Pseudo-nitzschia delicatissima (Cleve) Heiden
Pseudo-nitzschia delicatissima is a domoic-acid-producing, pennate diatom (Smith et al. 1991).
Lectin-binding probes were not able to distinguish between New Zealand-derived cultures of P. delicatissima and P. pseudodelicatissima (Rhodes 1998a). Whole cell fluorescent LSU targeted probes have been developed for identifying P. delicatissima cultures from the west coast of the United States (Miller & Scholin 1996). These probes were used to develop whole cell and sandwich hybridization methods for detection of P. delicatissima in natural samples at near real time (Scholin et al. 1997, Miller & Scholin 1998). A suite of probes based on clone libraries has been developed in the Gulf of Naples to identify P. delicatissima.
Non-toxic isolates from western Scottish waters achieved a greater cell density under a 9 hour light:15 hour dark photoperiod than under an 18 hour light:6 hour dark photoperiod (Fehling et al. 2005). A Tasmanian isolate of P. delicatissima had a maximum specific growth rate of 1.47 ± 0.01 and a maximum pH for growth of 9.3 in the laboratory (100 micromolar photons m-2 s-1 and 15 deg C; Lundholm et al. 2004).
The size of cells within a laboratory strain decreases over time. The average cell volume of a Tasmanian isolate was 128 ± 13 cubic microns (Lundholm et al. 2004).

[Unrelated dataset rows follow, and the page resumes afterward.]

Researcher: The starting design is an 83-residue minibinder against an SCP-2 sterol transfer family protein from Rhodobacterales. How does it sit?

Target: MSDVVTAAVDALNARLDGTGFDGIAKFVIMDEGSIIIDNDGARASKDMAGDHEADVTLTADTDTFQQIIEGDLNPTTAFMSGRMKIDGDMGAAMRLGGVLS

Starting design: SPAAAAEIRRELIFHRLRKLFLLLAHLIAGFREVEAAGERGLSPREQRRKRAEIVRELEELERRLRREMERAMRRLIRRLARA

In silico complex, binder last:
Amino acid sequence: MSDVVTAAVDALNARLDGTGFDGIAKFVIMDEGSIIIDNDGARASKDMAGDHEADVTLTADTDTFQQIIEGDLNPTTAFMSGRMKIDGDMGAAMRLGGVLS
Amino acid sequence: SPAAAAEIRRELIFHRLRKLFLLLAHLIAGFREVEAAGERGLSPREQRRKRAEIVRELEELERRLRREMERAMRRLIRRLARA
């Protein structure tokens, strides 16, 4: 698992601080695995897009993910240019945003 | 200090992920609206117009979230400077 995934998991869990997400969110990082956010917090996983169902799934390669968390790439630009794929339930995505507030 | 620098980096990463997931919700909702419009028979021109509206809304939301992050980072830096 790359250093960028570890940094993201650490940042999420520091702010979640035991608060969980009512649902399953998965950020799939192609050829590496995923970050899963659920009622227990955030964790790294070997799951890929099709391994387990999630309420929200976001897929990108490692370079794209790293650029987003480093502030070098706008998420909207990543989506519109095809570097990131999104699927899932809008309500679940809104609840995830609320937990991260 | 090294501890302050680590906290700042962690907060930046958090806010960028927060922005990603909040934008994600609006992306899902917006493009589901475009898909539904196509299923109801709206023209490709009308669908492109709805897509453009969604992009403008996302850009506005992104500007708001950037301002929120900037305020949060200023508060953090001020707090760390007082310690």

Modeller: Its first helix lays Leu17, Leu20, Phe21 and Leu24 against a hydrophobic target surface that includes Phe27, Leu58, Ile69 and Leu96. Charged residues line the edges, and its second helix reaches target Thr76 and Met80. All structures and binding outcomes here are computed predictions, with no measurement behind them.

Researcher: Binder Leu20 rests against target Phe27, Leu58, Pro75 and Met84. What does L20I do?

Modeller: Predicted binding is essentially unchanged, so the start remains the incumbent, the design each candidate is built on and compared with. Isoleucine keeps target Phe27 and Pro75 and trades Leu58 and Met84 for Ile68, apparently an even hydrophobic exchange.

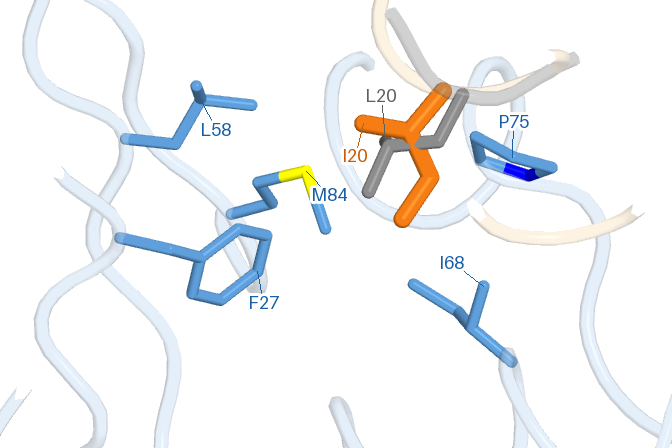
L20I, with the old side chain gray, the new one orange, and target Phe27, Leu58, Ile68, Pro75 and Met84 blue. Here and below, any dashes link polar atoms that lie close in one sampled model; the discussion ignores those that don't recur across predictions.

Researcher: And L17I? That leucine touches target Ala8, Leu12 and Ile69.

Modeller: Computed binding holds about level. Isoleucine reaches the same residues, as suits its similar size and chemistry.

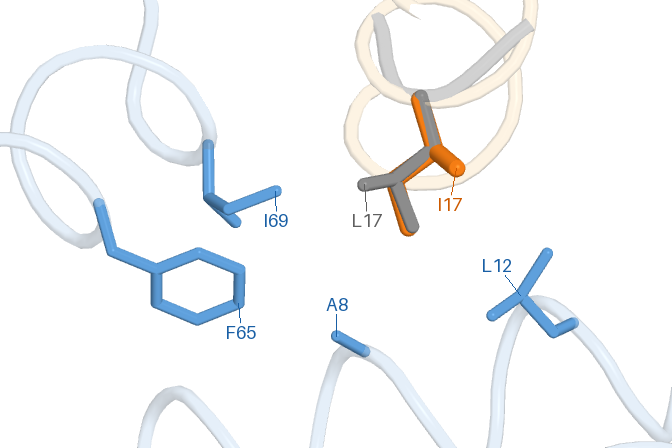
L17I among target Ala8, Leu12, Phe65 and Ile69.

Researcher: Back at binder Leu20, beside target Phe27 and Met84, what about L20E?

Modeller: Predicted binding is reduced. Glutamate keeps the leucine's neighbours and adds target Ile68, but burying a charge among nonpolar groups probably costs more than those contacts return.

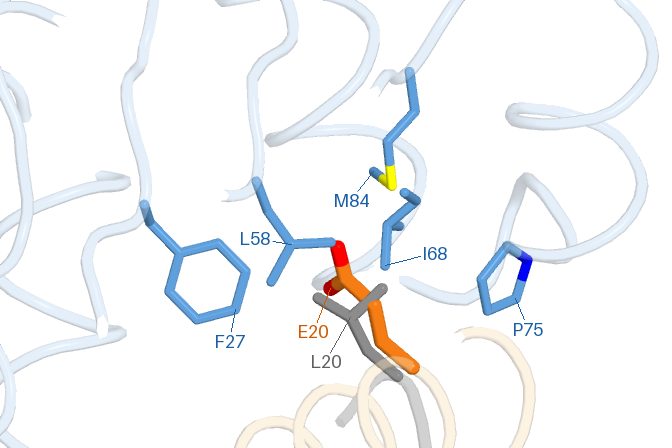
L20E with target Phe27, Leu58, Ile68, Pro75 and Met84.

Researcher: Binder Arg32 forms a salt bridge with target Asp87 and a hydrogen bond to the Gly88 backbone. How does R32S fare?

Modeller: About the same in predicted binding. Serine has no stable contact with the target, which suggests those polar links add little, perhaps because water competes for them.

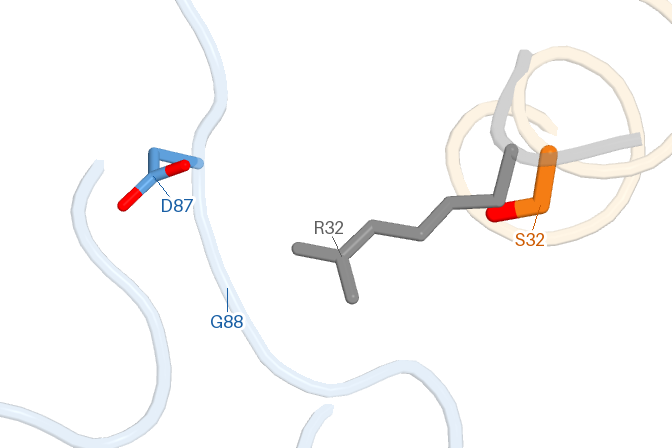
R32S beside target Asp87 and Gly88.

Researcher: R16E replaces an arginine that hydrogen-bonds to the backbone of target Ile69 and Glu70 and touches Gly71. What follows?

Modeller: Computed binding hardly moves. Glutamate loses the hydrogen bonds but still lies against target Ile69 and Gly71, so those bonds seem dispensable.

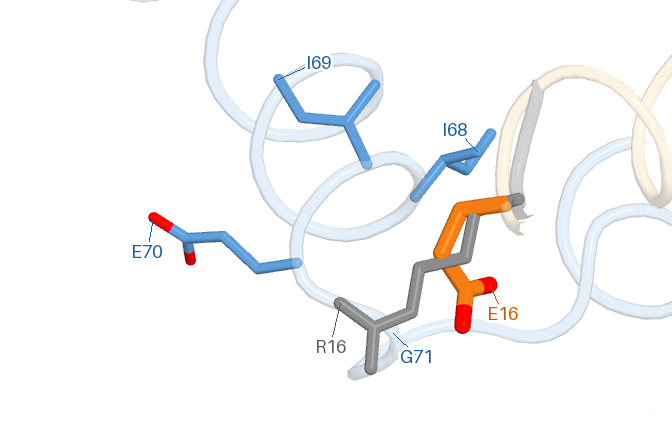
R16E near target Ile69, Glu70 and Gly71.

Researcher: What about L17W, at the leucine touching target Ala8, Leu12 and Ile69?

Pseudo-nitzschia delicatissima is found in tropical and temperate coastal waters. It is abundant on the west coast of the United States in the spring and summer (Fryxell et al. 1997). In the Skagerrak, P. delicatissima is primarily a winter-spring species (Hasle et al. 1996). It has been reported in the Bay of Fundy, Canada (Kaczmarska et al. 2005). From Hasle 2002:Atlantic: north of Svalbard, ca 80°N (Quillfeldt von, 1996) to State of Rio Janeiro, Brazil, ca 32°S ( Villac and Tenenbaum, 2001), including Kings Bay, Svalbard ( Hasle and Heimdal, 1998), east and west of Svalbard and the Barents Sea ( Quillfeldt von, 1996), Norwegian coastal waters ( Hasle and Hasle), Danish ( Skov et al., 1999), Scottish ( Gallacher et al., 2001) and Irish ( Cusack et al., 2000) coastal waters, Skagerrak ( Hasle et al., 1996), Galician waters, northwest Spain ( Fraga et al., 1998), Portuguese waters ( Moita and Vilarinho, 1999), Gulf of Naples ( Sarno and Dahlman, 2000. D. Sarno and J. Dahlman , Production of domoic acid in another species of Pseudo-nitzschia: P. multistriata in the Gulf of Naples (Mediterranean Sea). Harmful Algae News 21 (2000), p. 5.Sarno and Dahlman, 2000), off northwest Africa ( Hasle, 1965), Atlantic Moroccan waters ( Akallal et al., 2000); Resolute Bay and west coast of Greenland ( Quillfeldt von, 1996), Nuuk, Greenland, ( Skov et al., 1999), Gulf of St. Lawrence, Canada ( Bérard-Therriault et al., 1999), Georges Bank and outer continental shelf of New Jersey (Hargraves, personal communication), Gulf Stream ( Kaczmarska et al., 1986), Gulf of Mexico ( Parsons et al., 1999). Pacific: Monterey Bay, CA, ca 37°N (Villac et al., 1993) to Chilean waters, 42°07′S ( Rivera, 1985), including Tasmanian and New South Wales, Australia waters ( Lapworth et al., 2001) and Bay of Plenty, New Zealand ( Rhodes et al., 1998).
Nitrate and Nitrite concentrations play an important role in the abundance of Pseudo-nitzschia delicatissima in the Bay of Fundy, Canada (Kaczmarska et al. 2007). P. delicatissima abundance is positively correlated with nitrates in the Bay of Fundy, Canada (Kaczmarska et al. 2007).
Pseudo-nitzschia delicatissima can reproduce asexually through cell division and sexually to restore cell size (Amato et al. 2005). Sexual reproduction can occur when the cell is 80-19 microns long.